_Saved entries_
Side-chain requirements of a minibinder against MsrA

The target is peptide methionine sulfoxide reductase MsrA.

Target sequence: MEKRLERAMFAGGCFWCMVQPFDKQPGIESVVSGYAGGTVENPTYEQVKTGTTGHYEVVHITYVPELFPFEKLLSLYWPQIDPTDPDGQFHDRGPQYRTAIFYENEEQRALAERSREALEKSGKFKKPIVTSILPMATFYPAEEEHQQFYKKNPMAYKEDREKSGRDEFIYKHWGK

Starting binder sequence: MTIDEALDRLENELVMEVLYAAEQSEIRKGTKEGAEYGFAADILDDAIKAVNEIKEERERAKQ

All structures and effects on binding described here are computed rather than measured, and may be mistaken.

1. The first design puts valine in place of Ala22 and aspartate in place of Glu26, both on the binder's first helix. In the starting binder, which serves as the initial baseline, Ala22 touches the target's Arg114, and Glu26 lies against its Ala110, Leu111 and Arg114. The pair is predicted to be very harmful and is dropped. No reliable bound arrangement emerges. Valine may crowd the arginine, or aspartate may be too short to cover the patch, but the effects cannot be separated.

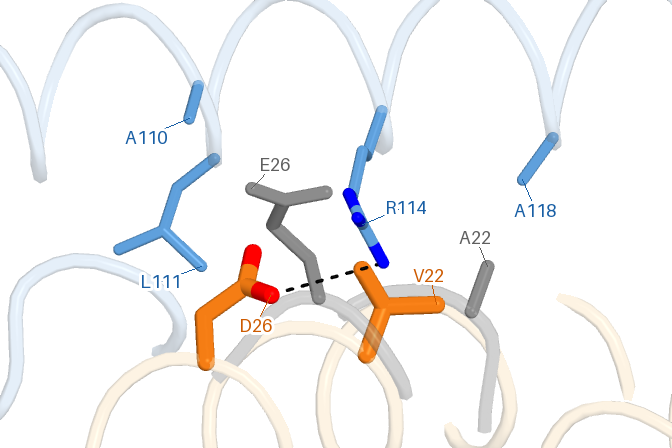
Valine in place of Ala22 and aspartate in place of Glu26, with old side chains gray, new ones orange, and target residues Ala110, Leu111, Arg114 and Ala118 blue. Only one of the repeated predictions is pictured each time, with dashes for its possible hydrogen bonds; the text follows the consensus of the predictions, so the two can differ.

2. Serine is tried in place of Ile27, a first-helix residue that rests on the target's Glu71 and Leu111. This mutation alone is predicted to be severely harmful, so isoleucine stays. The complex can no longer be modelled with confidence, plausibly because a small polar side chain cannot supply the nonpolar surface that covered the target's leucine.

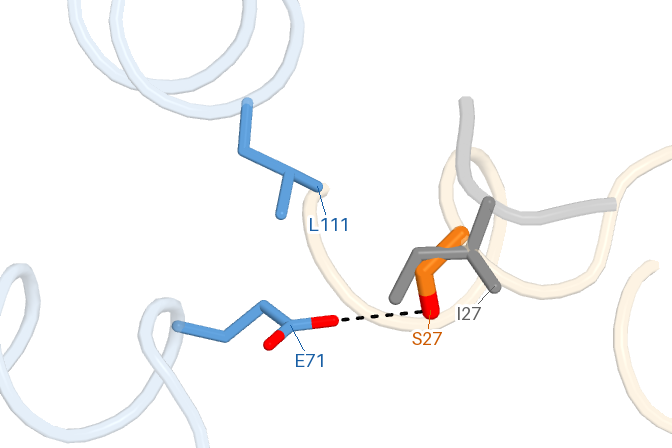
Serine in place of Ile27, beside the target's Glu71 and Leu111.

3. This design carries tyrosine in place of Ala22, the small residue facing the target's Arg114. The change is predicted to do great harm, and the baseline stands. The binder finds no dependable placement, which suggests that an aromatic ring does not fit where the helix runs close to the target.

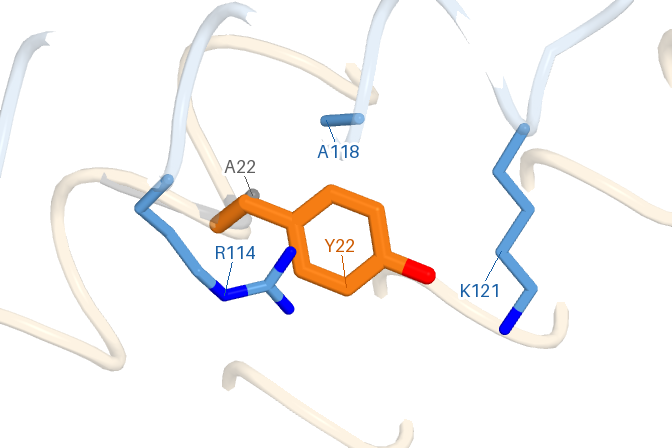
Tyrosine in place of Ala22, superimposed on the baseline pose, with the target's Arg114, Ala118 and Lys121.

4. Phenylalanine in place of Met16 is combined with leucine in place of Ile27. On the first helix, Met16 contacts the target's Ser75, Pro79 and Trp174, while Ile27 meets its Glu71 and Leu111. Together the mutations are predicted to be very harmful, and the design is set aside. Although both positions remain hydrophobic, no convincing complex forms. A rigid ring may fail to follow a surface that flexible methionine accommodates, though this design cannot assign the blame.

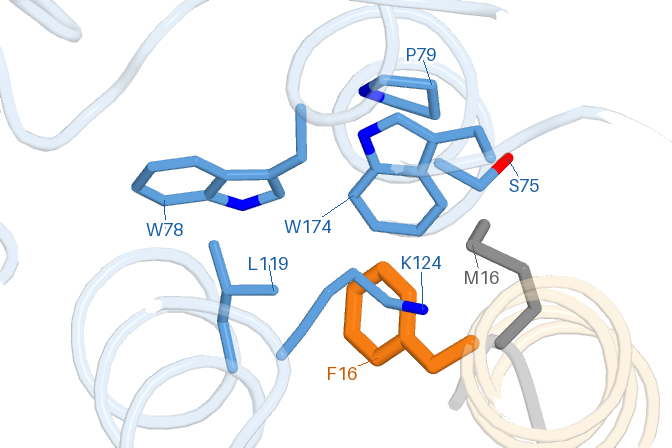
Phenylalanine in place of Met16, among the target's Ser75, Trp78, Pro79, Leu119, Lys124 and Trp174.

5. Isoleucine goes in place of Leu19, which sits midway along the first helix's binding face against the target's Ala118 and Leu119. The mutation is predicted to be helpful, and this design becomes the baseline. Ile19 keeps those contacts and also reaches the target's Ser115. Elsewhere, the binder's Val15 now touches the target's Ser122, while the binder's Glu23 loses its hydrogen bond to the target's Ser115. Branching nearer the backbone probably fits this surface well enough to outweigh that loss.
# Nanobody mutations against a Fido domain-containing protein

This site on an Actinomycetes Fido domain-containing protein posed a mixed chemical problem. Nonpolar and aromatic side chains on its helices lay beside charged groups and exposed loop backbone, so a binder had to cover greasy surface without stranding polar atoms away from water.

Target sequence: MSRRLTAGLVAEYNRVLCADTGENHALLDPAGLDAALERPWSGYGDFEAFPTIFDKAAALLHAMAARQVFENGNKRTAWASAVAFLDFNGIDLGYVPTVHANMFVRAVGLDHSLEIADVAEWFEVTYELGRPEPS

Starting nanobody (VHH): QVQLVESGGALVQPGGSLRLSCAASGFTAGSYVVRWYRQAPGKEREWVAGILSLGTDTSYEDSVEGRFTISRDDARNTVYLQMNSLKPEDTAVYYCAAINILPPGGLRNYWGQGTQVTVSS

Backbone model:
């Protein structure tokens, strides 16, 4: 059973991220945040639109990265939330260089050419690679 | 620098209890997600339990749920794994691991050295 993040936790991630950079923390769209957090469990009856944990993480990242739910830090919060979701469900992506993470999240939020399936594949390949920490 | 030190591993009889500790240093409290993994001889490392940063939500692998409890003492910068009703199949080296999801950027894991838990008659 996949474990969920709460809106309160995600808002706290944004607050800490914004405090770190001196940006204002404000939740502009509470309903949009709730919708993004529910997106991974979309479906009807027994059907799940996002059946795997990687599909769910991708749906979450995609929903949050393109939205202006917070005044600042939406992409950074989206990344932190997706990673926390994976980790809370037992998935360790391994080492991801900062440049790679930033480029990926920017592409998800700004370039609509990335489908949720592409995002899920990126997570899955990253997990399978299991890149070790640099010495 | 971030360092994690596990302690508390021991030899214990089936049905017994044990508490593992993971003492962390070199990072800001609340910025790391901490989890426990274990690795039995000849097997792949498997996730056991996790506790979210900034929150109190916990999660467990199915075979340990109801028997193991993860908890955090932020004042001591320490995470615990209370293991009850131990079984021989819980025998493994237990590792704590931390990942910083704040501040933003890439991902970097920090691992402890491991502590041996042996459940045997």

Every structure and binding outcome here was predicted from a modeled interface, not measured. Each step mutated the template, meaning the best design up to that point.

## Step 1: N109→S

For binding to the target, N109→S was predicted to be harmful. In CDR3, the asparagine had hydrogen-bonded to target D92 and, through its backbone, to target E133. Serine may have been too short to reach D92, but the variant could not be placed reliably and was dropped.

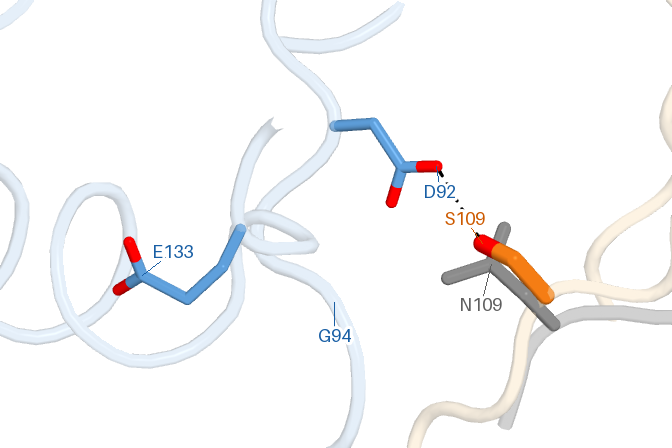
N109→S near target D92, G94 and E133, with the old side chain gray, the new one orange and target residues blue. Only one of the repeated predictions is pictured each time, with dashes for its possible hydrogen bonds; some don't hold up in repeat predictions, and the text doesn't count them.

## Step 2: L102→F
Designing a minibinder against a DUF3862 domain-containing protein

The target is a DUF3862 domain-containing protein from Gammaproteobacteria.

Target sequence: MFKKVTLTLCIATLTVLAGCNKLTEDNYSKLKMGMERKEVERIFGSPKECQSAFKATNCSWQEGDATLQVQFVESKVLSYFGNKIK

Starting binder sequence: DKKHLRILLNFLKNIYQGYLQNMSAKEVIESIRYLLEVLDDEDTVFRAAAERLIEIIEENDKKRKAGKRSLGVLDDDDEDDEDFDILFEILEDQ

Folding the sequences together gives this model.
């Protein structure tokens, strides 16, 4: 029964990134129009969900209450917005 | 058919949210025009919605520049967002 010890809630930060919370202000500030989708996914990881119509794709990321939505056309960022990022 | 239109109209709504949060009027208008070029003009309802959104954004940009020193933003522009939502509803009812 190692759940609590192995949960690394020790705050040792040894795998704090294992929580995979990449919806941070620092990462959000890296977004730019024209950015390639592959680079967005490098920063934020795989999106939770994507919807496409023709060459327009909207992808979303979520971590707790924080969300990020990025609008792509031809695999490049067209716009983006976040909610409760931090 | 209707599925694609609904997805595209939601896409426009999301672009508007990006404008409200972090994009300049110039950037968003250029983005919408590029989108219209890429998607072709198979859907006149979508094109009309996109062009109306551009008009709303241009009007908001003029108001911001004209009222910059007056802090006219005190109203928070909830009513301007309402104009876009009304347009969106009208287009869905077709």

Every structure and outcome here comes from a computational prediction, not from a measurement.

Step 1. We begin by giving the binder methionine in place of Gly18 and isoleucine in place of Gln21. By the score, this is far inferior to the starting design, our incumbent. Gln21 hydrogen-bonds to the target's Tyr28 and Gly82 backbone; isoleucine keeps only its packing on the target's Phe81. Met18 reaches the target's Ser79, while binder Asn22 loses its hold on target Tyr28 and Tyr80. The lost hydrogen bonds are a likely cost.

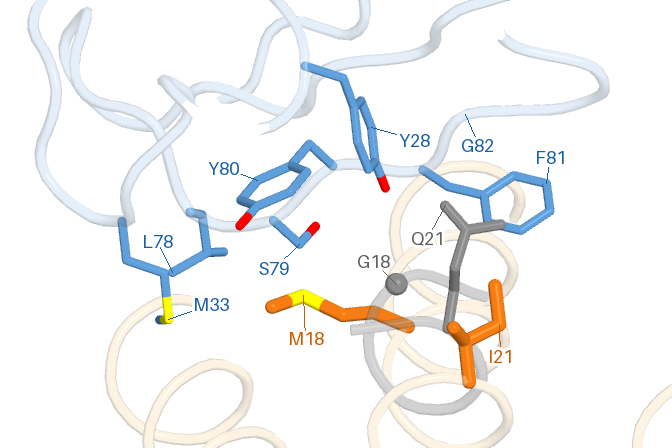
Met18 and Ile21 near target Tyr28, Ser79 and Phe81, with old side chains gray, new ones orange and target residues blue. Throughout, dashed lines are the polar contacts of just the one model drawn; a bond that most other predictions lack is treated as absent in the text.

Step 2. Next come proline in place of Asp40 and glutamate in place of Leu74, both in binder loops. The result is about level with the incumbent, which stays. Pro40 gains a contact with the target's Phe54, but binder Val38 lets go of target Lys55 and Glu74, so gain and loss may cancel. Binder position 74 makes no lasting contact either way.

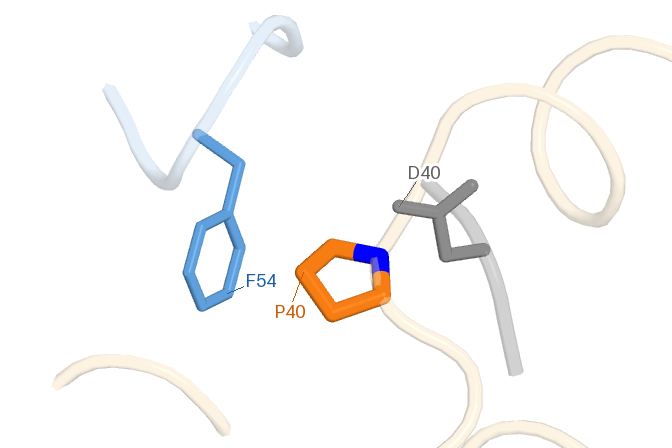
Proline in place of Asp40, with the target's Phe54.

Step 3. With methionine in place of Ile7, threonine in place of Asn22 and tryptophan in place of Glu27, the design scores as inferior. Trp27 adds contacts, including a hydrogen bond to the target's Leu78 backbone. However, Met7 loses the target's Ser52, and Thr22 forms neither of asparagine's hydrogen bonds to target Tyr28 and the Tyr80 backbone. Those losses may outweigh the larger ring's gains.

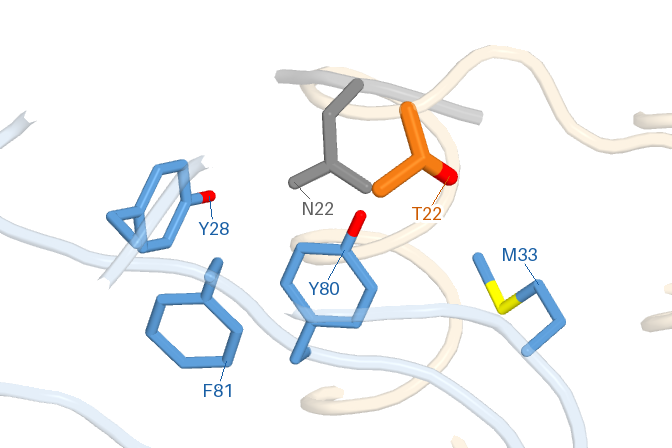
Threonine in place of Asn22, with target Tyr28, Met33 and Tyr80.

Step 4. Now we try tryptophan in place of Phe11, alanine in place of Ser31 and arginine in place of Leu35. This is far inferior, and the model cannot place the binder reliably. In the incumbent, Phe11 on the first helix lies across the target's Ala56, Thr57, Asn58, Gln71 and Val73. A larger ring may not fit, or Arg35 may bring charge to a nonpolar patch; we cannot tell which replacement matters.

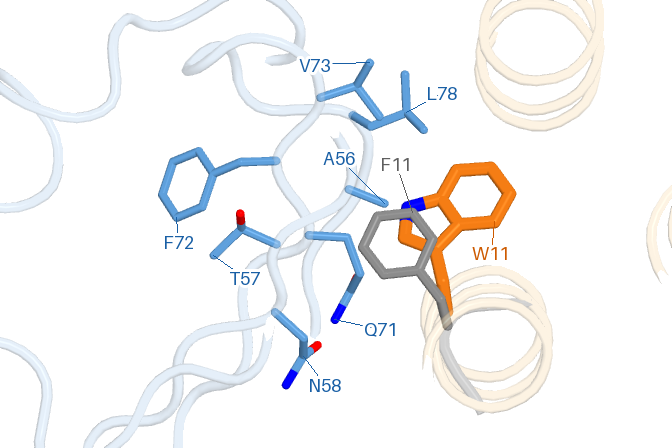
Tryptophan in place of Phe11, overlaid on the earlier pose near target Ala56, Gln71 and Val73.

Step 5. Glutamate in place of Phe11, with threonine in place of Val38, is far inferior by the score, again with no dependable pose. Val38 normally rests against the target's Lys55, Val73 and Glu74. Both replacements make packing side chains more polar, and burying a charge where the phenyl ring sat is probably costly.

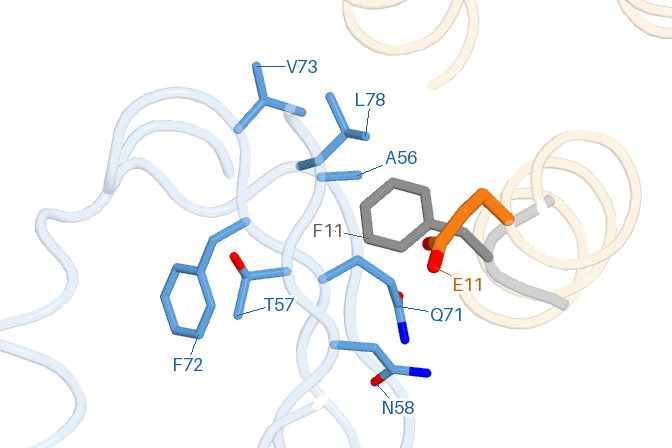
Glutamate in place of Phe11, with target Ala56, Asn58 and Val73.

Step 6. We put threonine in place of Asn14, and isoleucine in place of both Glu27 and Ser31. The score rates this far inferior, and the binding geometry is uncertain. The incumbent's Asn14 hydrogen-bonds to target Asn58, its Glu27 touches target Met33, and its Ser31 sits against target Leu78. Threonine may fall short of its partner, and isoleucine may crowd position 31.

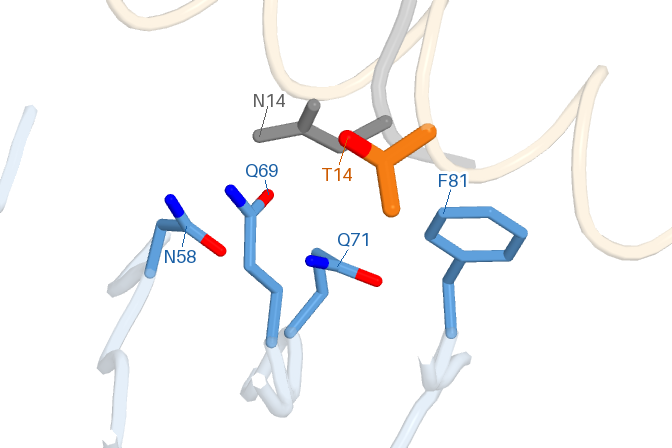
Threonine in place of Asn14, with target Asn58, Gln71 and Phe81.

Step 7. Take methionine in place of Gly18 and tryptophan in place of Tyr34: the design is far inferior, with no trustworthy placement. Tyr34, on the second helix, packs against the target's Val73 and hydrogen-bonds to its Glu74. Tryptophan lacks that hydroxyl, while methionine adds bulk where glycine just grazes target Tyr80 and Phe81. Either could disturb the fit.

_EXERCISE INSTRUCTIONS_
Every line of the entries that includes "outweigh" must be copied into the answer.

_EXERCISE OUTPUT_
5. Isoleucine goes in place of Leu19, which sits midway along the first helix's binding face against the target's Ala118 and Leu119. The mutation is predicted to be helpful, and this design becomes the baseline. Ile19 keeps those contacts and also reaches the target's Ser115. Elsewhere, the binder's Val15 now touches the target's Ser122, while the binder's Glu23 loses its hydrogen bond to the target's Ser115. Branching nearer the backbone probably fits this surface well enough to outweigh that loss.
Step 3. With methionine in place of Ile7, threonine in place of Asn22 and tryptophan in place of Glu27, the design scores as inferior. Trp27 adds contacts, including a hydrogen bond to the target's Leu78 backbone. However, Met7 loses the target's Ser52, and Thr22 forms neither of asparagine's hydrogen bonds to target Tyr28 and the Tyr80 backbone. Those losses may outweigh the larger ring's gains.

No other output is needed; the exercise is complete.